**DATA SHOWN:**
··········
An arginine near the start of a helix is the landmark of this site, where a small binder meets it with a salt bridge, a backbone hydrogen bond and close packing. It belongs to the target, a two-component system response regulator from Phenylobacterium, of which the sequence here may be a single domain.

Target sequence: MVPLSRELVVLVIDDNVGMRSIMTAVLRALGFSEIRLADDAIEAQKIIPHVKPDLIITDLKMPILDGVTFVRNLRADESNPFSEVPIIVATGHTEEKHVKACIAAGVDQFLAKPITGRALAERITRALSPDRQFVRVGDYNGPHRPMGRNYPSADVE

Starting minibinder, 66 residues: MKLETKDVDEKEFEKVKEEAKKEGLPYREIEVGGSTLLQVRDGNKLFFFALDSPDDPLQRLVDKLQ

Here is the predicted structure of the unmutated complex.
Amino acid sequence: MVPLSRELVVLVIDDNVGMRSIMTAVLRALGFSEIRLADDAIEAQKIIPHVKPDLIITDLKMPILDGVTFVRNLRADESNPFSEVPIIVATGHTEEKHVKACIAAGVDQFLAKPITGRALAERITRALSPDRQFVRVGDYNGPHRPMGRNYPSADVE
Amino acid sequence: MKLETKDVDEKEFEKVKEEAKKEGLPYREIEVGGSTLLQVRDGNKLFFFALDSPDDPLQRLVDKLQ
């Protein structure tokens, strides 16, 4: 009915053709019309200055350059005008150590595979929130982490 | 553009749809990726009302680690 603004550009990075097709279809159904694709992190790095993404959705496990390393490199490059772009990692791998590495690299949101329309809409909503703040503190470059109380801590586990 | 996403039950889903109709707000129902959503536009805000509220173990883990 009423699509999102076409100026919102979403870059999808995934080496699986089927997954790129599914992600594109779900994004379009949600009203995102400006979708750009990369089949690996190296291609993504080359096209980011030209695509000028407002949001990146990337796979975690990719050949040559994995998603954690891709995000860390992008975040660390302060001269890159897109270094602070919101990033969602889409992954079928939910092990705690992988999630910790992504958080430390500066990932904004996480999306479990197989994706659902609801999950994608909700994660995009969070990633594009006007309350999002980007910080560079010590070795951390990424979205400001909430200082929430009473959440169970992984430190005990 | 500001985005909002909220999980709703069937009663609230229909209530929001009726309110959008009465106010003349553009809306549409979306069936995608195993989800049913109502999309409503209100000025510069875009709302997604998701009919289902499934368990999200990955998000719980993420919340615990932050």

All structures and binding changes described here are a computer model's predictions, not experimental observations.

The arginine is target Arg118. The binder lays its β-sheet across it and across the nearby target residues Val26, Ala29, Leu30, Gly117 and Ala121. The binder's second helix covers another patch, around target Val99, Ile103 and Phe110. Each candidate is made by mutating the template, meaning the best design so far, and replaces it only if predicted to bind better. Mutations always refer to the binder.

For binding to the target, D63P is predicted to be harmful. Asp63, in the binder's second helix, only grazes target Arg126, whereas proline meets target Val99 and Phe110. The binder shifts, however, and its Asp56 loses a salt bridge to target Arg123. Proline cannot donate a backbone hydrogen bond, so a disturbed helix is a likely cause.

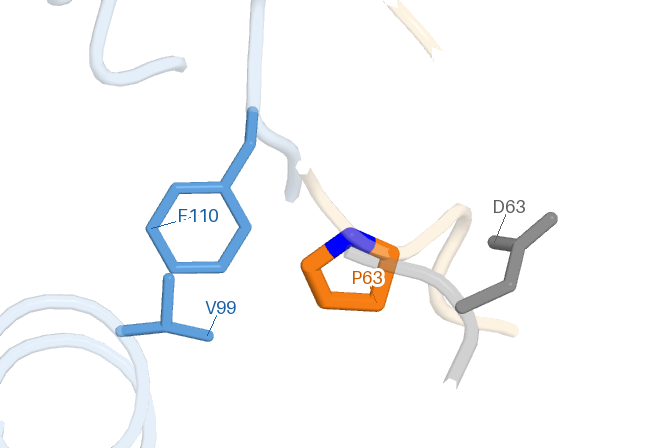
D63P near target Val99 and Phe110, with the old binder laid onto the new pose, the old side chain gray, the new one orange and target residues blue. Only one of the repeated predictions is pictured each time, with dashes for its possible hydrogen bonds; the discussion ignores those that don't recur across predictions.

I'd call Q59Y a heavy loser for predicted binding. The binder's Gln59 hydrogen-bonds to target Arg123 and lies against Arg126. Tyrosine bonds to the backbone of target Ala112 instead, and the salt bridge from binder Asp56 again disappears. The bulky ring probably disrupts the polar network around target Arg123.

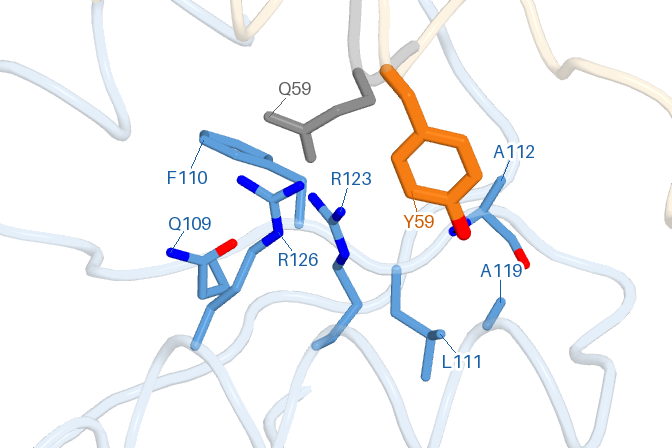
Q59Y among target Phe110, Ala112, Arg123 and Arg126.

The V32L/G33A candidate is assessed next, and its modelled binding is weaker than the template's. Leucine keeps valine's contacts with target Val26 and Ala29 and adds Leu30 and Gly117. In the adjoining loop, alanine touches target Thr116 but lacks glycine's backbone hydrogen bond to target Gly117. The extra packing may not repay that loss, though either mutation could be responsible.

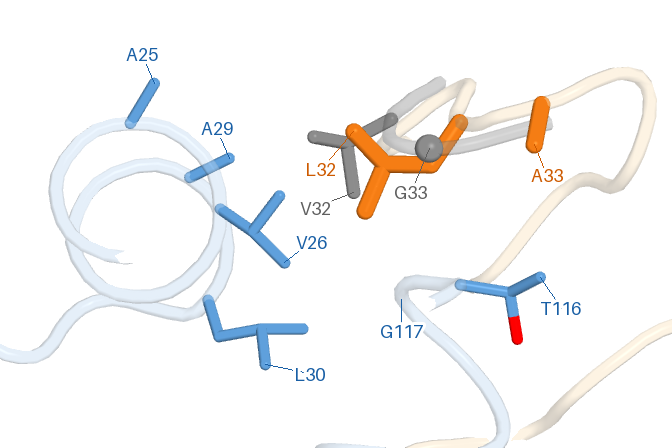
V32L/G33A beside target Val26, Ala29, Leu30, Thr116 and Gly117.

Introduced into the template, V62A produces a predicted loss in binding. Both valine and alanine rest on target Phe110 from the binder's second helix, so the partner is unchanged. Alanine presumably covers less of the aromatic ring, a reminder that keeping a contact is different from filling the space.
··········
**DESCRIPTION OF THE TASK:** Return each line above word for word. Skip the pictures.

**TASK RESPONSE:**
An arginine near the start of a helix is the landmark of this site, where a small binder meets it with a salt bridge, a backbone hydrogen bond and close packing. It belongs to the target, a two-component system response regulator from Phenylobacterium, of which the sequence here may be a single domain.

Target sequence: MVPLSRELVVLVIDDNVGMRSIMTAVLRALGFSEIRLADDAIEAQKIIPHVKPDLIITDLKMPILDGVTFVRNLRADESNPFSEVPIIVATGHTEEKHVKACIAAGVDQFLAKPITGRALAERITRALSPDRQFVRVGDYNGPHRPMGRNYPSADVE

Starting minibinder, 66 residues: MKLETKDVDEKEFEKVKEEAKKEGLPYREIEVGGSTLLQVRDGNKLFFFALDSPDDPLQRLVDKLQ

Here is the predicted structure of the unmutated complex.
Amino acid sequence: MVPLSRELVVLVIDDNVGMRSIMTAVLRALGFSEIRLADDAIEAQKIIPHVKPDLIITDLKMPILDGVTFVRNLRADESNPFSEVPIIVATGHTEEKHVKACIAAGVDQFLAKPITGRALAERITRALSPDRQFVRVGDYNGPHRPMGRNYPSADVE
Amino acid sequence: MKLETKDVDEKEFEKVKEEAKKEGLPYREIEVGGSTLLQVRDGNKLFFFALDSPDDPLQRLVDKLQ
């Protein structure tokens, strides 16, 4: 009915053709019309200055350059005008150590595979929130982490 | 553009749809990726009302680690 603004550009990075097709279809159904694709992190790095993404959705496990390393490199490059772009990692791998590495690299949101329309809409909503703040503190470059109380801590586990 | 996403039950889903109709707000129902959503536009805000509220173990883990 009423699509999102076409100026919102979403870059999808995934080496699986089927997954790129599914992600594109779900994004379009949600009203995102400006979708750009990369089949690996190296291609993504080359096209980011030209695509000028407002949001990146990337796979975690990719050949040559994995998603954690891709995000860390992008975040660390302060001269890159897109270094602070919101990033969602889409992954079928939910092990705690992988999630910790992504958080430390500066990932904004996480999306479990197989994706659902609801999950994608909700994660995009969070990633594009006007309350999002980007910080560079010590070795951390990424979205400001909430200082929430009473959440169970992984430190005990 | 500001985005909002909220999980709703069937009663609230229909209530929001009726309110959008009465106010003349553009809306549409979306069936995608195993989800049913109502999309409503209100000025510069875009709302997604998701009919289902499934368990999200990955998000719980993420919340615990932050």

All structures and binding changes described here are a computer model's predictions, not experimental observations.

The arginine is target Arg118. The binder lays its β-sheet across it and across the nearby target residues Val26, Ala29, Leu30, Gly117 and Ala121. The binder's second helix covers another patch, around target Val99, Ile103 and Phe110. Each candidate is made by mutating the template, meaning the best design so far, and replaces it only if predicted to bind better. Mutations always refer to the binder.

For binding to the target, D63P is predicted to be harmful. Asp63, in the binder's second helix, only grazes target Arg126, whereas proline meets target Val99 and Phe110. The binder shifts, however, and its Asp56 loses a salt bridge to target Arg123. Proline cannot donate a backbone hydrogen bond, so a disturbed helix is a likely cause.

D63P near target Val99 and Phe110, with the old binder laid onto the new pose, the old side chain gray, the new one orange and target residues blue. Only one of the repeated predictions is pictured each time, with dashes for its possible hydrogen bonds; the discussion ignores those that don't recur across predictions.

I'd call Q59Y a heavy loser for predicted binding. The binder's Gln59 hydrogen-bonds to target Arg123 and lies against Arg126. Tyrosine bonds to the backbone of target Ala112 instead, and the salt bridge from binder Asp56 again disappears. The bulky ring probably disrupts the polar network around target Arg123.

Q59Y among target Phe110, Ala112, Arg123 and Arg126.

The V32L/G33A candidate is assessed next, and its modelled binding is weaker than the template's. Leucine keeps valine's contacts with target Val26 and Ala29 and adds Leu30 and Gly117. In the adjoining loop, alanine touches target Thr116 but lacks glycine's backbone hydrogen bond to target Gly117. The extra packing may not repay that loss, though either mutation could be responsible.

V32L/G33A beside target Val26, Ala29, Leu30, Thr116 and Gly117.

Introduced into the template, V62A produces a predicted loss in binding. Both valine and alanine rest on target Phe110 from the binder's second helix, so the partner is unchanged. Alanine presumably covers less of the aromatic ring, a reminder that keeping a contact is different from filling the space.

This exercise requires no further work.